Paradoxically, not only was Indira Gandhi hailed as the epitome of secularism but even eulogised by the secular-liberal establishment. She declared India had a big enough Muslim population to be represented at Islamic forums and sent her representative to attend the Islamic countries' summit at Rabat in 1974. That did not seem to anger the secular establishment. That the Organisation of Islamic Conference did not accept India's application to be admitted is another matter. The then Prime Minister could achieve her domestic agenda of projecting herself as the champion of the minorities.

The last 40 years' history of the Congress is full of instances of its communal approach, followed by a quiet silence on the part of the secular-liberals who target the BJP specifically for anything and everything. Rajiv Gandhi's infamous response to the Supreme Court order imposing the obligation of maintenance on Muslim husbands vis-a-vis their divorced wives, is by now part of history. At least some Muslim leaders like Arif Mohammad Khan protested against the throwback to Islamic orthodoxy.

But, in the end, Rajiv Gandhi-supposedly with his technocrat's outlook-let the liberal opinion within Islam die down. Without losing time, he also sought to balance it with his great solicitude for the Ram Mandir in Ayodhya, and the whole drama of the Government-sponsored shilanyas is too deeply etched in our memory to be forgotten. His aim was to gain a toehold in the rising Ram Mandir movement as well as in Muslim orthodoxy. However, he did not succeed.

Throughout the Nineties, the then Congress Prime Minister PV Narasim-ha Rao, through his hatchet man Chandraswami, sought to set up a rival organisation of Hindu Sants to divide the Ayodhya movement. He also sought to float an organisation of Imams. This downright communal agenda did not click. But the secular-liberal establishment had no word of condemnation for the Government dabbling with essentially religious organisations and trying to buy support among them by using public funds.

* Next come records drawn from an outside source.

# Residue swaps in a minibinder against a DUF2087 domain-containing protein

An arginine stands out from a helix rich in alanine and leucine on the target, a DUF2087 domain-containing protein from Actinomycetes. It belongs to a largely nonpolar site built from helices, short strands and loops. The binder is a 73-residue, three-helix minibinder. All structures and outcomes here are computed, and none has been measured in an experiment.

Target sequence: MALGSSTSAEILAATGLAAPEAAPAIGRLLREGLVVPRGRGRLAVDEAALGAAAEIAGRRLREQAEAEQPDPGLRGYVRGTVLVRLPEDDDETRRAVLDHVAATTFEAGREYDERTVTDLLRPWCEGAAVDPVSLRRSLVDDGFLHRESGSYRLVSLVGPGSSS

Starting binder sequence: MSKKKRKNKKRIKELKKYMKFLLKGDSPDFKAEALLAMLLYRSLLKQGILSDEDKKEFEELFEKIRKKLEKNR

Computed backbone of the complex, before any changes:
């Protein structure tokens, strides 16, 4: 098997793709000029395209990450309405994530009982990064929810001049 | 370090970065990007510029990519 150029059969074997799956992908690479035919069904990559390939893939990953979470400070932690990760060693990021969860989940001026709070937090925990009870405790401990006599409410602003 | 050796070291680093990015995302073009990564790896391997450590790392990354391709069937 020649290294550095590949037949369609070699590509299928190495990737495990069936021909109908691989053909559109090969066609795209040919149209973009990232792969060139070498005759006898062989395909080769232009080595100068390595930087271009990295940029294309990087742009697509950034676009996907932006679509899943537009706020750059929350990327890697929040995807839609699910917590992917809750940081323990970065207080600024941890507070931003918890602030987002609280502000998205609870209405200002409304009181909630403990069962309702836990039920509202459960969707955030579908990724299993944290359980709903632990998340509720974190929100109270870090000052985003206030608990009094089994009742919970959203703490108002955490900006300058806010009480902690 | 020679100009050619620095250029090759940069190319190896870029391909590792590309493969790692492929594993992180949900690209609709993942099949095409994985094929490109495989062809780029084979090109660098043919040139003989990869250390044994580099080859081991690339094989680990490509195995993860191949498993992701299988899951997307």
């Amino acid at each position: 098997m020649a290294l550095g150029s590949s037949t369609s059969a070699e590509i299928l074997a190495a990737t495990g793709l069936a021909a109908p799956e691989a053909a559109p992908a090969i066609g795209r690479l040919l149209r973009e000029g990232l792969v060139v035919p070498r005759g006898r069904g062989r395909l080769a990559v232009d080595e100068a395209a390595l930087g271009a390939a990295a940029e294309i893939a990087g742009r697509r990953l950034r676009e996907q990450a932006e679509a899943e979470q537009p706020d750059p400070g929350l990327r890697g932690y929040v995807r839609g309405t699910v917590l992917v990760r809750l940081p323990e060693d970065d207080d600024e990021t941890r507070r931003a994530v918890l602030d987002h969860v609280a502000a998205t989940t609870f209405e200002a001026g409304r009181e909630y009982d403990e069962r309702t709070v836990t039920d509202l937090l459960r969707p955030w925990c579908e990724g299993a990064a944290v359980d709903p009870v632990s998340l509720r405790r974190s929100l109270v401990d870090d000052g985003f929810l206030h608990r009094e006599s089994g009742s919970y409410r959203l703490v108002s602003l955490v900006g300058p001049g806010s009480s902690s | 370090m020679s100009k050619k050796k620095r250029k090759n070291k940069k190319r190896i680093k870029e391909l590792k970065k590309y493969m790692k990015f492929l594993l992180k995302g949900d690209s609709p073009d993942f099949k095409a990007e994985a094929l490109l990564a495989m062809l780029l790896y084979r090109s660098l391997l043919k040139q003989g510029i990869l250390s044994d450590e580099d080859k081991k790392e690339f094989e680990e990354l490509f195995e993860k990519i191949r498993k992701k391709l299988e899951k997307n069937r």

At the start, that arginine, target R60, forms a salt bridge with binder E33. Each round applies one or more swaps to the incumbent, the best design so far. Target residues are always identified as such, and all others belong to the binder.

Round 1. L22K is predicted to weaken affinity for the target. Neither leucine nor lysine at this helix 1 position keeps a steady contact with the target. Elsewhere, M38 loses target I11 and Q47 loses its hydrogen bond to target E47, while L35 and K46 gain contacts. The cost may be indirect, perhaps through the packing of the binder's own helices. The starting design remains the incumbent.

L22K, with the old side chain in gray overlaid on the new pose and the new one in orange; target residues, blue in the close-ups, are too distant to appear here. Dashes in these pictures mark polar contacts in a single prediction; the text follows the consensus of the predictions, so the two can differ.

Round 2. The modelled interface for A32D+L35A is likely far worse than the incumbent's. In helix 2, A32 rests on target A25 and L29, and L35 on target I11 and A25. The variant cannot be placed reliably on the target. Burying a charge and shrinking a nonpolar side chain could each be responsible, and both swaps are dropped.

The experience with the interference in Punjab clearly brought home one aspect of such meddling; it only leads to competitive militancy among rival religious bodies. But the recent interference in the SGPC elections shows that the Congress has, like the Bourbons, learnt nothing and forgotten nothing.

When it comes to social reforms, the Congress has been, from the days of the Khilafat movement, on the side of orthodoxy for Muslims and forcible reforms for the Hindus. Jawaharlal Nehru was insistent on Hindu code reform; he did not lift a finger when it came to implementing the constitutional directive for a single civil law of marriage and inheritance, lest some communities were affronted.

That communal distinction in applying the same principles of liberalism and humanism persists to this day. The culture is spread over the entire secular-liberal establishment. For instance, State Governments have taken over and managed Hindu temples and institutions. That is done in the name of proper management of their revenues and properties, including the upkeep of the historic value of these temples. But just suggest that similar takeovers should be imposed with regard to the properties of mosques and churches, and you will have the secular-liberal establishment barking at you and political parties staging dharnas and calling for bandhs. Yet it is public knowledge that wakfs are generally mismanaged and their property alienated.

Many people shed tears over the conditions in the refugee camps of Ahmedabad recently; no one was available to even write about the plight of the Kashmiri Pandits, displaced from their homes, deprived of their properties and now living as refugees in their own country. None of these numerous secular-liberal establishments or their academics in universities sheds a tear over the displaced Pandits.

In our country, there is a law against communalism and against promoting communal hatred. Yet against the spirit of the Constitution, intellectual ghetto-dwellers say that these laws apply selectively. Some can get away with any wrong so long as their political label and communal identity are of the right type; some cannot if their label and identity happen to be Hindu. If this is not hypocrisy, then what is?